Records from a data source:
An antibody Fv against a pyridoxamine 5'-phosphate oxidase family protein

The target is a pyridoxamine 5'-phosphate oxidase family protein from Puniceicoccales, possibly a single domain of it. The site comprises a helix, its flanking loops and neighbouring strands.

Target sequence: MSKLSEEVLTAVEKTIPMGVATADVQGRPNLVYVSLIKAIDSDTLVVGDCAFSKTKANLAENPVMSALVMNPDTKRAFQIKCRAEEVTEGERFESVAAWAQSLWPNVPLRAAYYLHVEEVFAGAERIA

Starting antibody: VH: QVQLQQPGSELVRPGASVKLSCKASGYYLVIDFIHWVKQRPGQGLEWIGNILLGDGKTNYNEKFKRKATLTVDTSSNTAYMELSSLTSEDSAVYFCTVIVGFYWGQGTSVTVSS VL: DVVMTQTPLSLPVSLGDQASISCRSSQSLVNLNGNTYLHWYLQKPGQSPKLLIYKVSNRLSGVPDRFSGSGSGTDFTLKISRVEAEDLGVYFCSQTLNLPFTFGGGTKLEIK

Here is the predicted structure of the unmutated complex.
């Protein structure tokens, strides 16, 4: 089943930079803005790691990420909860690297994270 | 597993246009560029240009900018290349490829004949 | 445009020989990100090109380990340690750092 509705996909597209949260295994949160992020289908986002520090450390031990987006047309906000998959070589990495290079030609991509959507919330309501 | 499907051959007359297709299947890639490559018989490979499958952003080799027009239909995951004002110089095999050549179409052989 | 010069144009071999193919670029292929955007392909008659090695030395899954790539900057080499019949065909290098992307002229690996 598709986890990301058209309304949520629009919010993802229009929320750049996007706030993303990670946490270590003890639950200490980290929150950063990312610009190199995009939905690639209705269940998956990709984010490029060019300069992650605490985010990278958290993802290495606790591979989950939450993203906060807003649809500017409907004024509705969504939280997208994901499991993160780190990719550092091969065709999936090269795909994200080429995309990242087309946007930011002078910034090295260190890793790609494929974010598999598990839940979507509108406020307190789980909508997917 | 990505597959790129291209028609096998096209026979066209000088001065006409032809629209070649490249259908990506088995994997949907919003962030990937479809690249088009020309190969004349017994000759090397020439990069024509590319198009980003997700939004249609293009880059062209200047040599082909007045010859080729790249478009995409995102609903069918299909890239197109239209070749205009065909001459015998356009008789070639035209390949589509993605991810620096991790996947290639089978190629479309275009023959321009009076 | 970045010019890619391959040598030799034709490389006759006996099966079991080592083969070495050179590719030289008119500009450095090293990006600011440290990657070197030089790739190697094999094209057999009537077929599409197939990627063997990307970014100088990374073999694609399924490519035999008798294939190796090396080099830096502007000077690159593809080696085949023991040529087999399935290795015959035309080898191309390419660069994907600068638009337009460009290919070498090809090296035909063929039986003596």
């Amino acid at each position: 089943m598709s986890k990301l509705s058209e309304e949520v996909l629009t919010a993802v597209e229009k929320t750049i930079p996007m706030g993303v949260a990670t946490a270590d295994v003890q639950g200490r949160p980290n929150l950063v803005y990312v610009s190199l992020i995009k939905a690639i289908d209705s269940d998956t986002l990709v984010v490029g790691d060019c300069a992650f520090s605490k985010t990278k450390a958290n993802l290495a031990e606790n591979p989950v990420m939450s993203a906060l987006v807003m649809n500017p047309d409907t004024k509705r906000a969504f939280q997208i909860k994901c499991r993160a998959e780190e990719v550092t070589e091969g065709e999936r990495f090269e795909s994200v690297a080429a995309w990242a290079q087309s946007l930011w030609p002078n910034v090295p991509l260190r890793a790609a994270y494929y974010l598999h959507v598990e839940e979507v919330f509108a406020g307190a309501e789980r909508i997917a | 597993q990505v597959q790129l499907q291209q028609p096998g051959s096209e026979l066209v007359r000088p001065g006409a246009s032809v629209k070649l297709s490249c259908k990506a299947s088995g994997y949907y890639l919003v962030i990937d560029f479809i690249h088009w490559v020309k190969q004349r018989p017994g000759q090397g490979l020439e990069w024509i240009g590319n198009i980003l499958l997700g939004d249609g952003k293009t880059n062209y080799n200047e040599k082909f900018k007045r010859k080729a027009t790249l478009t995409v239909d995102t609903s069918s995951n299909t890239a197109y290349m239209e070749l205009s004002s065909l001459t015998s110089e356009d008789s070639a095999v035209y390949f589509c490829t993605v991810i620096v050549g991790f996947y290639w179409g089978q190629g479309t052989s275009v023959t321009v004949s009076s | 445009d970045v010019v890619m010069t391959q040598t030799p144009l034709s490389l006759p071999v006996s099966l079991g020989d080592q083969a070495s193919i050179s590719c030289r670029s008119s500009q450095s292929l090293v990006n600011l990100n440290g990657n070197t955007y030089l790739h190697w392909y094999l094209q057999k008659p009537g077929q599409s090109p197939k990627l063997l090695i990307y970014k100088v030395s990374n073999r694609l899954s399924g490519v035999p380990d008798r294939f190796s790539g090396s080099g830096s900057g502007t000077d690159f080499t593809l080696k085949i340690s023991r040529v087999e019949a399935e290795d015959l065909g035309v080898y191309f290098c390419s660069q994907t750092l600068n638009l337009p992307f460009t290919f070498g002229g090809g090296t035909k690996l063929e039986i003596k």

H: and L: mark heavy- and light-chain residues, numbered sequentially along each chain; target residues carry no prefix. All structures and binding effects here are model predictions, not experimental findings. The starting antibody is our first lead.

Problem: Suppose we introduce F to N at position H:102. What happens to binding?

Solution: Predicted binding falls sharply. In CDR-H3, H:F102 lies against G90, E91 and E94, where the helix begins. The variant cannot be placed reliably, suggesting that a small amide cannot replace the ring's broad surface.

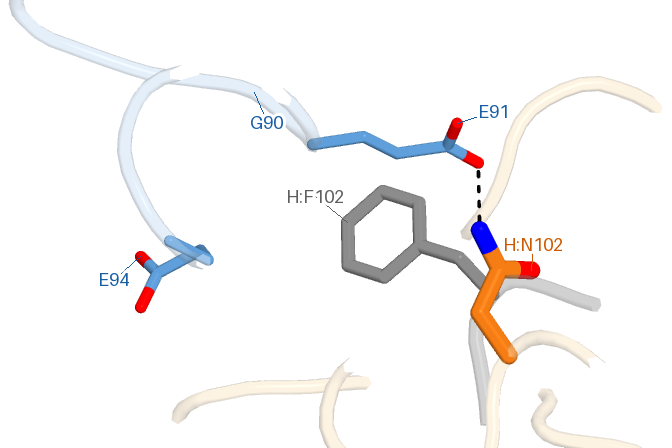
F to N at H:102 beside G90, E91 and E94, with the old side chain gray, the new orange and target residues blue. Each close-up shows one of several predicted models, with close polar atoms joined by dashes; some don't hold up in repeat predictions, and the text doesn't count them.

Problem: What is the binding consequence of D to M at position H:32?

YOUR TASK — Your response should hold the lines from the first line of the entries above through the line with "Here is the", each retyped exactly, and nothing else.

RESPONSE AREA —
An antibody Fv against a pyridoxamine 5'-phosphate oxidase family protein

The target is a pyridoxamine 5'-phosphate oxidase family protein from Puniceicoccales, possibly a single domain of it. The site comprises a helix, its flanking loops and neighbouring strands.

Target sequence: MSKLSEEVLTAVEKTIPMGVATADVQGRPNLVYVSLIKAIDSDTLVVGDCAFSKTKANLAENPVMSALVMNPDTKRAFQIKCRAEEVTEGERFESVAAWAQSLWPNVPLRAAYYLHVEEVFAGAERIA

Starting antibody: VH: QVQLQQPGSELVRPGASVKLSCKASGYYLVIDFIHWVKQRPGQGLEWIGNILLGDGKTNYNEKFKRKATLTVDTSSNTAYMELSSLTSEDSAVYFCTVIVGFYWGQGTSVTVSS VL: DVVMTQTPLSLPVSLGDQASISCRSSQSLVNLNGNTYLHWYLQKPGQSPKLLIYKVSNRLSGVPDRFSGSGSGTDFTLKISRVEAEDLGVYFCSQTLNLPFTFGGGTKLEIK

Here is the predicted structure of the unmutated complex.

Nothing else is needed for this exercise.